A veces me detengo y me pregunto si no me estoy olvidando de vivir. Porque en esta carrera por tener una vida mejor, por crecer, por lograr todo lo que me propongo… se me escapan cosas. Personas. Momentos. Silencios. Me obsesiono con llegar a una meta, y cuando estoy cerca, ya estoy pensando en la que sigue. Y sí, está buenísimo tener sueños, querer más. Pero, ¿a qué costo?
Lo material, los logros, las metas… claro que son importantes. Dan estructura, motivación, incluso seguridad. Pero si no hay con quién compartirlos, o si no están enraizados en algo más profundo —como el amor, el cuidado, el sentido— terminan sabiendo a poco. Como cuando comés algo muy rico, pero no tenés hambre. No llena.
Y no hablo solo de amor romántico. Hablo del amor que se da en lo cotidiano. En mirar a alguien con empatía, en cuidar a un animal, en escuchar sin juzgar, en cocinar para alguien, en dar aunque no se espere nada. A veces, incluso en escribir desde el corazón, como ahora, también hay amor.
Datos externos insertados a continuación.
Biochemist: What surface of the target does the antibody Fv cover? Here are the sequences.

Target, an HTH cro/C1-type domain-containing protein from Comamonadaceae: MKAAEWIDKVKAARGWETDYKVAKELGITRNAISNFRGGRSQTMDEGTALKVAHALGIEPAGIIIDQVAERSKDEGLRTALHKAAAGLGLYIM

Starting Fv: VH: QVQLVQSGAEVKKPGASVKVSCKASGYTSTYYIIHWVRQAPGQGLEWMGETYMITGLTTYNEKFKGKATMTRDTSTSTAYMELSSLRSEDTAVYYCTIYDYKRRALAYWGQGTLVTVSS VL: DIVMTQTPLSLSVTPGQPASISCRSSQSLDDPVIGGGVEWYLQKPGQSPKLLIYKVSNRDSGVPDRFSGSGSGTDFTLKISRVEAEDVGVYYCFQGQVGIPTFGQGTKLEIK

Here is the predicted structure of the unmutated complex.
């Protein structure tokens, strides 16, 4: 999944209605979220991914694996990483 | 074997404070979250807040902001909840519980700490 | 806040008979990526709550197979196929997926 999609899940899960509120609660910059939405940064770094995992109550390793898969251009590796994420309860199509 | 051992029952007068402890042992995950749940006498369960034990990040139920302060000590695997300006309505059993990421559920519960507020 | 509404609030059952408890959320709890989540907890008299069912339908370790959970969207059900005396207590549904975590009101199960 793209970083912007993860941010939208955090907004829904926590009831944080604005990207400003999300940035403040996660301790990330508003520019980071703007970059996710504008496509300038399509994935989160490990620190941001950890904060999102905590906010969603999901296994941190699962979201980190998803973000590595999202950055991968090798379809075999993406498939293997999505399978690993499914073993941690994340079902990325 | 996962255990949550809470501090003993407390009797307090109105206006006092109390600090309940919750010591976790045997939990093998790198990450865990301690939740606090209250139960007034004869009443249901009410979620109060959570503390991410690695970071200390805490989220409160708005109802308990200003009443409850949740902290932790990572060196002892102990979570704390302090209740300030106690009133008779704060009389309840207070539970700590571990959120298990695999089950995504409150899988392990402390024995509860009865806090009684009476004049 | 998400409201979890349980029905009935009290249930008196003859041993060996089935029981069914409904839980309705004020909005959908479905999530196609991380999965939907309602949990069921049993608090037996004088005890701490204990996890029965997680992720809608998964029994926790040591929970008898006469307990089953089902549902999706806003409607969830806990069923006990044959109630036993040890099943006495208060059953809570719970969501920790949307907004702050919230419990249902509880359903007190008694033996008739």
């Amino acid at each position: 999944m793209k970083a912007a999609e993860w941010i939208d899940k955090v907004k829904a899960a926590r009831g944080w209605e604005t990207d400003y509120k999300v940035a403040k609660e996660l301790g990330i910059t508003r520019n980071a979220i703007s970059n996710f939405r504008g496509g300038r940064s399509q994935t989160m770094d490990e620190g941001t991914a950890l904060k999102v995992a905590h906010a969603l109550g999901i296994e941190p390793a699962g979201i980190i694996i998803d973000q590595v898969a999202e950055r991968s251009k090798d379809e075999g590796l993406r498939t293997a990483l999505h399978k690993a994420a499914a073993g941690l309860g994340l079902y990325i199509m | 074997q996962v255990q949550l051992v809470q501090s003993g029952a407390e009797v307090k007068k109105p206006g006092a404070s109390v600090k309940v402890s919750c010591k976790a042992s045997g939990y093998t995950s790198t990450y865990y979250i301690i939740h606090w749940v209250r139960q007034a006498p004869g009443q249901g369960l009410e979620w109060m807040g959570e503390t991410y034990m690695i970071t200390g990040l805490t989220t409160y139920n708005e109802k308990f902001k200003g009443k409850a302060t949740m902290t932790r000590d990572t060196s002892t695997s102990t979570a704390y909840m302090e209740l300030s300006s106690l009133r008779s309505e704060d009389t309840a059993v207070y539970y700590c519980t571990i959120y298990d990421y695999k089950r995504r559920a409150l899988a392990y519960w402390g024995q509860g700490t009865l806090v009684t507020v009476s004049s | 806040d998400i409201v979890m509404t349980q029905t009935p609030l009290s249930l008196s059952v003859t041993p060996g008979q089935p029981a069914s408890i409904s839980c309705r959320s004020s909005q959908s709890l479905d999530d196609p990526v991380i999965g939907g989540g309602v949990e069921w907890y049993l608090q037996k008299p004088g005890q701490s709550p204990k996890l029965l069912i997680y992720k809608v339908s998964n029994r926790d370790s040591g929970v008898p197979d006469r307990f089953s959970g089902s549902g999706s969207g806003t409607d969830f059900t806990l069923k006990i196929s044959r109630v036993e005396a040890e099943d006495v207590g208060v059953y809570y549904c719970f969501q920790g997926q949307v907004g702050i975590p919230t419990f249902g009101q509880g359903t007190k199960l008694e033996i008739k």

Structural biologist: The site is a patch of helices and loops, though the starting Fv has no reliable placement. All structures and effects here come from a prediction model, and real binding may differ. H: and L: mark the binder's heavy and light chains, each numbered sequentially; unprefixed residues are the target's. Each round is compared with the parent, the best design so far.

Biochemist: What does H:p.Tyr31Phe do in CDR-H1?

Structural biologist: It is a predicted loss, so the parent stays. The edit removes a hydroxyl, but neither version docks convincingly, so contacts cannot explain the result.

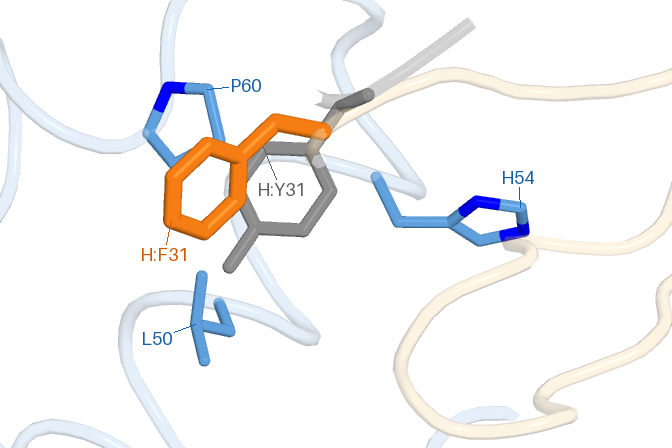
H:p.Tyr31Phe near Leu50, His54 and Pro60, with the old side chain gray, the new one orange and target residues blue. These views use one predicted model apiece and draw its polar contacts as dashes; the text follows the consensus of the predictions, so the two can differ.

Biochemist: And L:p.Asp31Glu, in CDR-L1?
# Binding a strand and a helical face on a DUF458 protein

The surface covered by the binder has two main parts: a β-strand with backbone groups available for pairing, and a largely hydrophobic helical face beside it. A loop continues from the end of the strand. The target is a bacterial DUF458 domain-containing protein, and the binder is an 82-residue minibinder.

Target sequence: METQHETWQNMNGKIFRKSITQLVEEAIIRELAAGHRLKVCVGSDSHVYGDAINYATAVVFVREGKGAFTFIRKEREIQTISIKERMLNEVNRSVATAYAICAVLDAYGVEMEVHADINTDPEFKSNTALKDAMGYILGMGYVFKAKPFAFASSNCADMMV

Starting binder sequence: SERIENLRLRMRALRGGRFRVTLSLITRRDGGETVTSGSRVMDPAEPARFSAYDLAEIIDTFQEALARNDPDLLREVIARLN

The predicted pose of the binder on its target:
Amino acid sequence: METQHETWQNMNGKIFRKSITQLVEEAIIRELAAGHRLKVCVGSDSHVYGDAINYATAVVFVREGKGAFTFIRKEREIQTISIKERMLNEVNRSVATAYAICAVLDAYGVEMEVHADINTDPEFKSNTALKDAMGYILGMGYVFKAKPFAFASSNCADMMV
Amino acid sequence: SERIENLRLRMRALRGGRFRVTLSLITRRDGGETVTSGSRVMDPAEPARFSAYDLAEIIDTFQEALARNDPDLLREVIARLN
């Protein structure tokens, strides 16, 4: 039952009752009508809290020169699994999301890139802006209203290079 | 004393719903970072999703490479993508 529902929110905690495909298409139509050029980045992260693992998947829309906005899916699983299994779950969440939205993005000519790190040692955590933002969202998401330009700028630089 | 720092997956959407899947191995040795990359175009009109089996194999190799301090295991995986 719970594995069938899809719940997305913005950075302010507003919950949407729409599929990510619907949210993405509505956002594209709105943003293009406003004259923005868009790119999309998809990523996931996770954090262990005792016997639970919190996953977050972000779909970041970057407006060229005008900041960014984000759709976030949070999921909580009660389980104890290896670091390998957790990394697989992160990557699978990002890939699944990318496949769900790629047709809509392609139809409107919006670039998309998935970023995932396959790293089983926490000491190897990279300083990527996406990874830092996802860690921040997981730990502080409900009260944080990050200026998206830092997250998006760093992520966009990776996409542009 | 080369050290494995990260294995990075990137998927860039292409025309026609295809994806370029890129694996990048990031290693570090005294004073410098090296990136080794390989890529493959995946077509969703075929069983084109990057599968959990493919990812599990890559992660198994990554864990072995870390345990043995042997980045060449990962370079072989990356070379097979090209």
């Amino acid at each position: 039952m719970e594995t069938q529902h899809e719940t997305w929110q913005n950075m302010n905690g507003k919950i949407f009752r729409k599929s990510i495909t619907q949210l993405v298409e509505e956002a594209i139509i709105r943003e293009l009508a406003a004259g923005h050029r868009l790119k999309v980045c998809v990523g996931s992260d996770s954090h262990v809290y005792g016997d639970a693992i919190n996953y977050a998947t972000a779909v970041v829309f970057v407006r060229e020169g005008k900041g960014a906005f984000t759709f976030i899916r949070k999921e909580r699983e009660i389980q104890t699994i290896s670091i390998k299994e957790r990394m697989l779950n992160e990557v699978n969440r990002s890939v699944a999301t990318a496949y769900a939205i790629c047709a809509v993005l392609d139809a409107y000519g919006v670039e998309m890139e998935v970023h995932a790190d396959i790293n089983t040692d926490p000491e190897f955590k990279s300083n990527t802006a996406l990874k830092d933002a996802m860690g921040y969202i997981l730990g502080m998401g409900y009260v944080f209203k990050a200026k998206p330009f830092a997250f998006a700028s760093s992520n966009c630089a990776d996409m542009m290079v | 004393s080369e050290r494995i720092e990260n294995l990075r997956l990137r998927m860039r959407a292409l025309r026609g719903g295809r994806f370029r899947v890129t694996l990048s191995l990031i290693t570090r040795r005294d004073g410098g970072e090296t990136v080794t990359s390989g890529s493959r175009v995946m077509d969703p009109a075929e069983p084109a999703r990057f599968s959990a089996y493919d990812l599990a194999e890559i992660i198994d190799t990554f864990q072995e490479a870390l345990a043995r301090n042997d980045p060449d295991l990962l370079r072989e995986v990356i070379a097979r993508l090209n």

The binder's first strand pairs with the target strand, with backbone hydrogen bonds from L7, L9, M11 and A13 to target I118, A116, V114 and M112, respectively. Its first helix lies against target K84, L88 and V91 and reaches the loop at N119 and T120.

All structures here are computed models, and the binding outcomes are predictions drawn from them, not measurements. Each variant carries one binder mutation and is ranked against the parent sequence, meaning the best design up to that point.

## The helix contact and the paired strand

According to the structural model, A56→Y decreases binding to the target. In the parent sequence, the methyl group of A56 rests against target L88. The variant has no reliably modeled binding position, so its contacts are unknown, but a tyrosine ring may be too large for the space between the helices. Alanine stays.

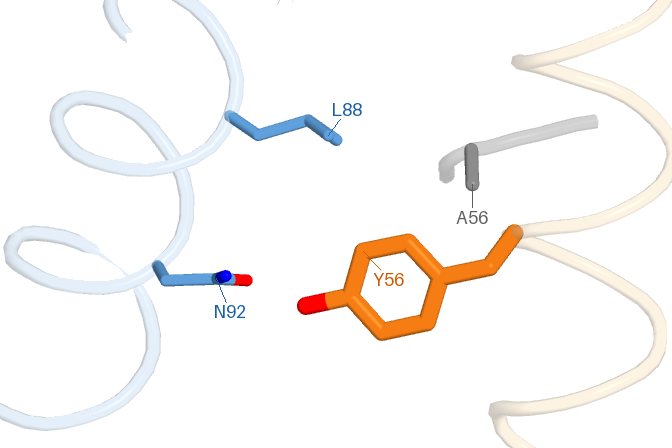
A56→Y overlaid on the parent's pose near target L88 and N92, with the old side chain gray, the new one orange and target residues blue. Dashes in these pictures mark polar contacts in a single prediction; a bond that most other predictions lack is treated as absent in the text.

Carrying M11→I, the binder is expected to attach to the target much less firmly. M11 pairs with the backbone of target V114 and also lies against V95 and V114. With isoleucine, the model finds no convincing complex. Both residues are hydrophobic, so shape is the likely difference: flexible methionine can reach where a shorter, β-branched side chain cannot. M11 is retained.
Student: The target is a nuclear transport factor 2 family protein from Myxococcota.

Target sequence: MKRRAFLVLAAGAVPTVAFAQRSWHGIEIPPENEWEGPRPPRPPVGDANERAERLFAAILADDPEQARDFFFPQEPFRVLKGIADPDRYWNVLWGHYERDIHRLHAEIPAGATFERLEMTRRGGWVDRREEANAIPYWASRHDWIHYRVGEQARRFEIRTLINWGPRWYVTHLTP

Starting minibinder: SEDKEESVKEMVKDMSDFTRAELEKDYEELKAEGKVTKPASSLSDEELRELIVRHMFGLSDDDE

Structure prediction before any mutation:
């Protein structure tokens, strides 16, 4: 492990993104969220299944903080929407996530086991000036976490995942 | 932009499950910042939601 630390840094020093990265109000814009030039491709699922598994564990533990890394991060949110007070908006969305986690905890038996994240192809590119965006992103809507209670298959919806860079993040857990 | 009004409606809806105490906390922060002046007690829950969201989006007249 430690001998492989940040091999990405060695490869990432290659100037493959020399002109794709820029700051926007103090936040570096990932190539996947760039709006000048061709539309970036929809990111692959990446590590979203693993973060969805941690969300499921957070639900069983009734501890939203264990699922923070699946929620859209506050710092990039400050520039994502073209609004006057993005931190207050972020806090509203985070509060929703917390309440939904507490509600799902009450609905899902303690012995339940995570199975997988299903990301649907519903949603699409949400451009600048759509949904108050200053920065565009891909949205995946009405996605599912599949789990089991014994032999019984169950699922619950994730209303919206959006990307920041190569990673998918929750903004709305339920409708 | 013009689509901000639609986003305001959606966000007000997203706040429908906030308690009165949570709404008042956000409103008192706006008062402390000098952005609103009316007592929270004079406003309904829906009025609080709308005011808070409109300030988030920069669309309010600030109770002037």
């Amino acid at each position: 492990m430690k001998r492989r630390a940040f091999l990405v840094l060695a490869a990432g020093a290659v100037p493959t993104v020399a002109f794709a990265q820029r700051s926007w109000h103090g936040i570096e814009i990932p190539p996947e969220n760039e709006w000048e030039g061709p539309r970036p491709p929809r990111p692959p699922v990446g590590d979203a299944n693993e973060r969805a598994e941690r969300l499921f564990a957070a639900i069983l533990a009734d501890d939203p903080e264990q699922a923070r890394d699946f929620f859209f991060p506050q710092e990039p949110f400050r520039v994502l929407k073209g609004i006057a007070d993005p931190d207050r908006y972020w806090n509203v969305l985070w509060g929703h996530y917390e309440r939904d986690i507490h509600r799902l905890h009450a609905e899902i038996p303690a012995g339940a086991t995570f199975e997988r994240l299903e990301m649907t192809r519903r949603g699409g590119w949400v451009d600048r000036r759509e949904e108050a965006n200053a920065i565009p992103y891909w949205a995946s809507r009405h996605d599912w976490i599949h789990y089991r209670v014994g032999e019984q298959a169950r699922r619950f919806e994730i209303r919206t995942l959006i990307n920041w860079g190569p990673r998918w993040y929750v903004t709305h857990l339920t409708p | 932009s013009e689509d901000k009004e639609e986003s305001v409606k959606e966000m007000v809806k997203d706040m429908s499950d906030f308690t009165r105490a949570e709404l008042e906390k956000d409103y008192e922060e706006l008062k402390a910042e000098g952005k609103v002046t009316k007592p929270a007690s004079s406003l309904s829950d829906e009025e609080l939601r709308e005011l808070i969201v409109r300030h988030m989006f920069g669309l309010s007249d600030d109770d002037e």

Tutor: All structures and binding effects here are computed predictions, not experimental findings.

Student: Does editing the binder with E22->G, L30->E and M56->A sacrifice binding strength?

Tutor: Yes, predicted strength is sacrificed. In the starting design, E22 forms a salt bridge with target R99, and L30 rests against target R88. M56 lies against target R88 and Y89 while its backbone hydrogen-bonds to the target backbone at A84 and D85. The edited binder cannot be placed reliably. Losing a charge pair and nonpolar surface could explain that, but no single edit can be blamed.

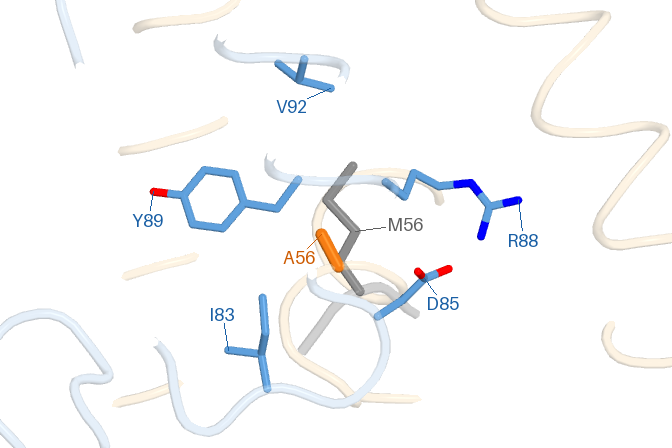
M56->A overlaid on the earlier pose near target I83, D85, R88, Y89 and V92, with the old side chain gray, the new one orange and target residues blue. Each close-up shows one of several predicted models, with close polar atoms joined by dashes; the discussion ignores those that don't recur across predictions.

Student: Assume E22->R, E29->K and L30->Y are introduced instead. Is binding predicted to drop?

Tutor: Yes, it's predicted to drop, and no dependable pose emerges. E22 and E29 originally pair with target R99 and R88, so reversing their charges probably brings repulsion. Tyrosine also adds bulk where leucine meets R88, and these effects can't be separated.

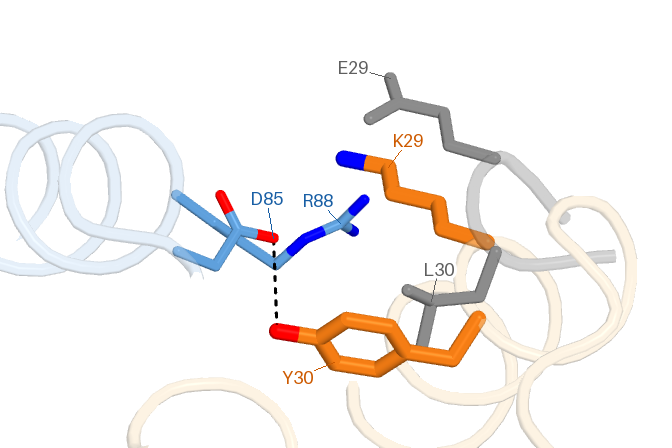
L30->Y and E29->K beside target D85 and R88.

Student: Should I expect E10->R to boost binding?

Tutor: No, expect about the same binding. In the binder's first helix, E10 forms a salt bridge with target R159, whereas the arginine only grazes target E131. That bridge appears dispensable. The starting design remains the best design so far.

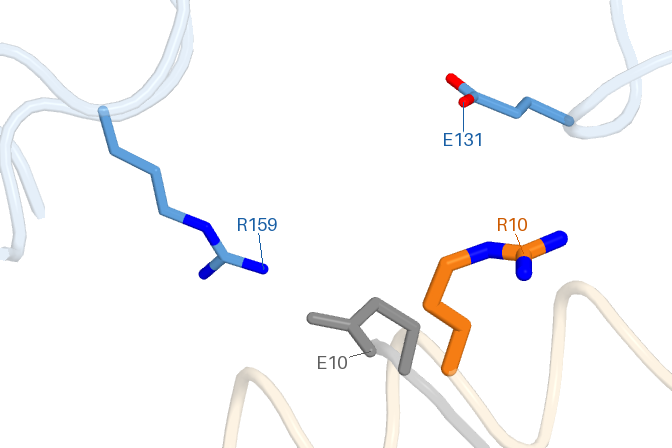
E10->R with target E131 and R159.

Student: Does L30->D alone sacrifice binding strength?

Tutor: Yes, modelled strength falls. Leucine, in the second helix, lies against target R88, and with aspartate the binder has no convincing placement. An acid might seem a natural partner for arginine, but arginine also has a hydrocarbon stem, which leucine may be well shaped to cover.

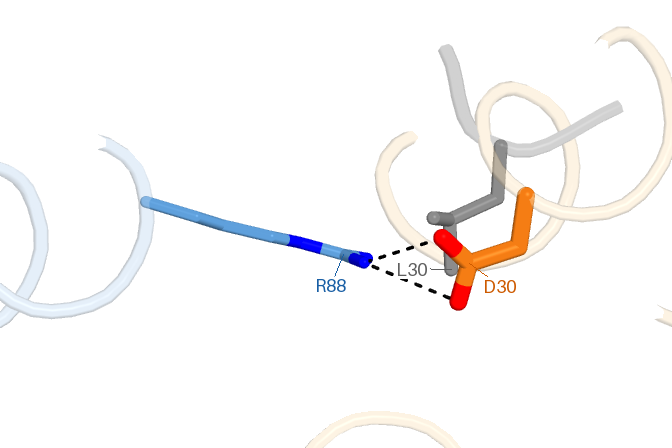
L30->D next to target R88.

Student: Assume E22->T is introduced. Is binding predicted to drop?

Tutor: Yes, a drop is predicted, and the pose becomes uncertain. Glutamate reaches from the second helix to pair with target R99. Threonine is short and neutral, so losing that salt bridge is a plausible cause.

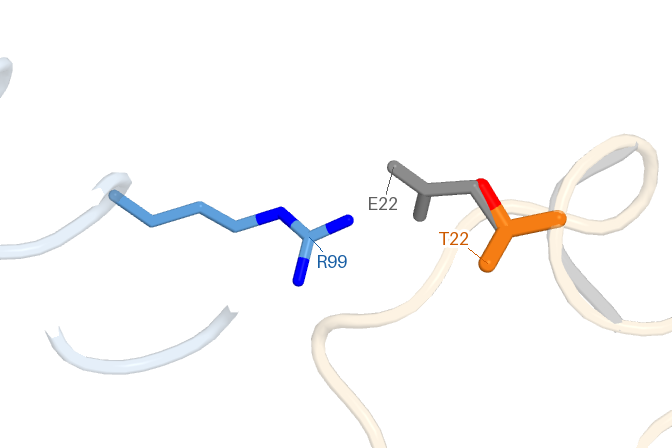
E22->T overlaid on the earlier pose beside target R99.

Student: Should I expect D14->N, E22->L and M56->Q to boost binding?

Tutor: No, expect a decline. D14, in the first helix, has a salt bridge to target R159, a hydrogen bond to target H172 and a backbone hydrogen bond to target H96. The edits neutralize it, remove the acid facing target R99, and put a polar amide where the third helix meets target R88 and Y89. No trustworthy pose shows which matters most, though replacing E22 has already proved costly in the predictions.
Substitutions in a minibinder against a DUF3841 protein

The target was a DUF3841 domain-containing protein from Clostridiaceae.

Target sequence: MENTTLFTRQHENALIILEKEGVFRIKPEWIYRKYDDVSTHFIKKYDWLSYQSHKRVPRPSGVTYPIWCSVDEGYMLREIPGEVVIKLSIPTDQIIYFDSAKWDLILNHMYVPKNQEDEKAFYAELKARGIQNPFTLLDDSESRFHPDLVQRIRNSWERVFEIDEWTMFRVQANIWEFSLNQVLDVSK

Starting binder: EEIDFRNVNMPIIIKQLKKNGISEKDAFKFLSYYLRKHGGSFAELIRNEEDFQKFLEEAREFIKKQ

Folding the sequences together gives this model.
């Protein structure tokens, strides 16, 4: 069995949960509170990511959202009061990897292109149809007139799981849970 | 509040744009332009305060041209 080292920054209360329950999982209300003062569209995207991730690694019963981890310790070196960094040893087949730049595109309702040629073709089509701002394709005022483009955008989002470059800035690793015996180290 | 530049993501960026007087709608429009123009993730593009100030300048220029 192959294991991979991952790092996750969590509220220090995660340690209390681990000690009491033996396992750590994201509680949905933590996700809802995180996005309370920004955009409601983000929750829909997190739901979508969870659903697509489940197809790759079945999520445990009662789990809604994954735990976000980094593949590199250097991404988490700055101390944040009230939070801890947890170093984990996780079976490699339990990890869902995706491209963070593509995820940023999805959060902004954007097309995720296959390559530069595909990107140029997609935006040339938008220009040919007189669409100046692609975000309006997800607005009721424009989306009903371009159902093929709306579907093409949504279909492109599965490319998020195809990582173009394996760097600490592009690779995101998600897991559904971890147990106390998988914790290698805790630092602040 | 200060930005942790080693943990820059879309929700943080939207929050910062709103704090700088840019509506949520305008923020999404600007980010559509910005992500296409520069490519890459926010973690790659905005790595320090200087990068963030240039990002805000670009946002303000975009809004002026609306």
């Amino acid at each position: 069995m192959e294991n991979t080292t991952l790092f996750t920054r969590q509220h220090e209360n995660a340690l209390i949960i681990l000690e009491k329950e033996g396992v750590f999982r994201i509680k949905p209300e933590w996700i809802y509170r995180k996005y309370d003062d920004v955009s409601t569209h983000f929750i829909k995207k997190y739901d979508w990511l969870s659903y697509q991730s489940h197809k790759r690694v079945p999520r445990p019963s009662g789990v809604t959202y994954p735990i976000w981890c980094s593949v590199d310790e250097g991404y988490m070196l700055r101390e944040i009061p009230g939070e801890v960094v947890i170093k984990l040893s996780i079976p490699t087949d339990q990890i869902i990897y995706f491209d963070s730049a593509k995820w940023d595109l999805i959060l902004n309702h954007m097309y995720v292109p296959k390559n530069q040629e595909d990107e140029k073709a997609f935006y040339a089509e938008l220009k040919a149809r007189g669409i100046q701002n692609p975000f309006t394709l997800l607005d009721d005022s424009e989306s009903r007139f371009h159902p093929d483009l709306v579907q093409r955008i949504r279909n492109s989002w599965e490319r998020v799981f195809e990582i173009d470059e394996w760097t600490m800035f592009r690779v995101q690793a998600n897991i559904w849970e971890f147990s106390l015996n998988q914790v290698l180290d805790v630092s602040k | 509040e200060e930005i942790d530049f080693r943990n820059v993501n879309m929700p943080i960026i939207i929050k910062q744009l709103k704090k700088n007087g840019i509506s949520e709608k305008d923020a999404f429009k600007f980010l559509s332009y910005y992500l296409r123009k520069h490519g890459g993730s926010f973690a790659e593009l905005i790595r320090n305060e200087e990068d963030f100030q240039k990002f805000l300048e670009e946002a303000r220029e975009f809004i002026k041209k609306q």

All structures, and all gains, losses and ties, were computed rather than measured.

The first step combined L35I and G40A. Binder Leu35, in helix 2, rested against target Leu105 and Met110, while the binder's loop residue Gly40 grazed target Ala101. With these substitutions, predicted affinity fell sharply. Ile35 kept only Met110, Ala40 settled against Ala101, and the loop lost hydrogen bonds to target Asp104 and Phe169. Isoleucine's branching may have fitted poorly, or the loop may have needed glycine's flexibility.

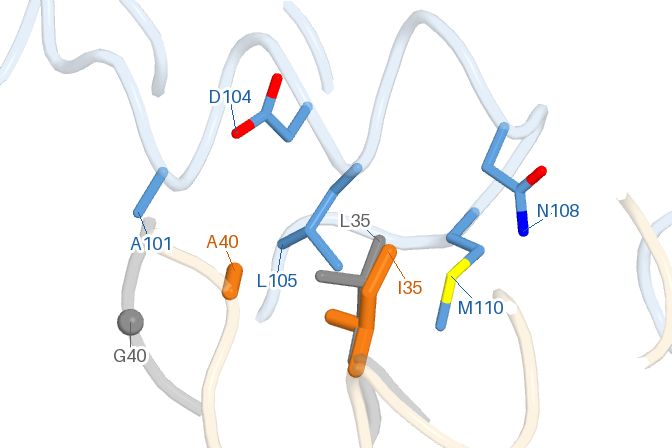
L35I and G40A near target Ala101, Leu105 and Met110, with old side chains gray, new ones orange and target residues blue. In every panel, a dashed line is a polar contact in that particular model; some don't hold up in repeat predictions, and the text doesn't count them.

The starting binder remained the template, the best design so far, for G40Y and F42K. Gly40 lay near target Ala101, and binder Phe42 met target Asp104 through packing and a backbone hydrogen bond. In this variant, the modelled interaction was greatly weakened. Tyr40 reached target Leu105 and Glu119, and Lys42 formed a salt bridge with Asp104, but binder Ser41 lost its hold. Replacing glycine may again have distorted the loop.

En este camino tan enfocado, me doy cuenta de que a veces dejé de escribirle a alguien que quiero, que me olvidé de preguntar cómo estaba una amiga, que hace semanas no paso tiempo con mi familia. No porque no me importen, sino porque la cabeza está tan llena de “tengo que” que no queda espacio para lo esencial: los vínculos, la presencia, lo simple.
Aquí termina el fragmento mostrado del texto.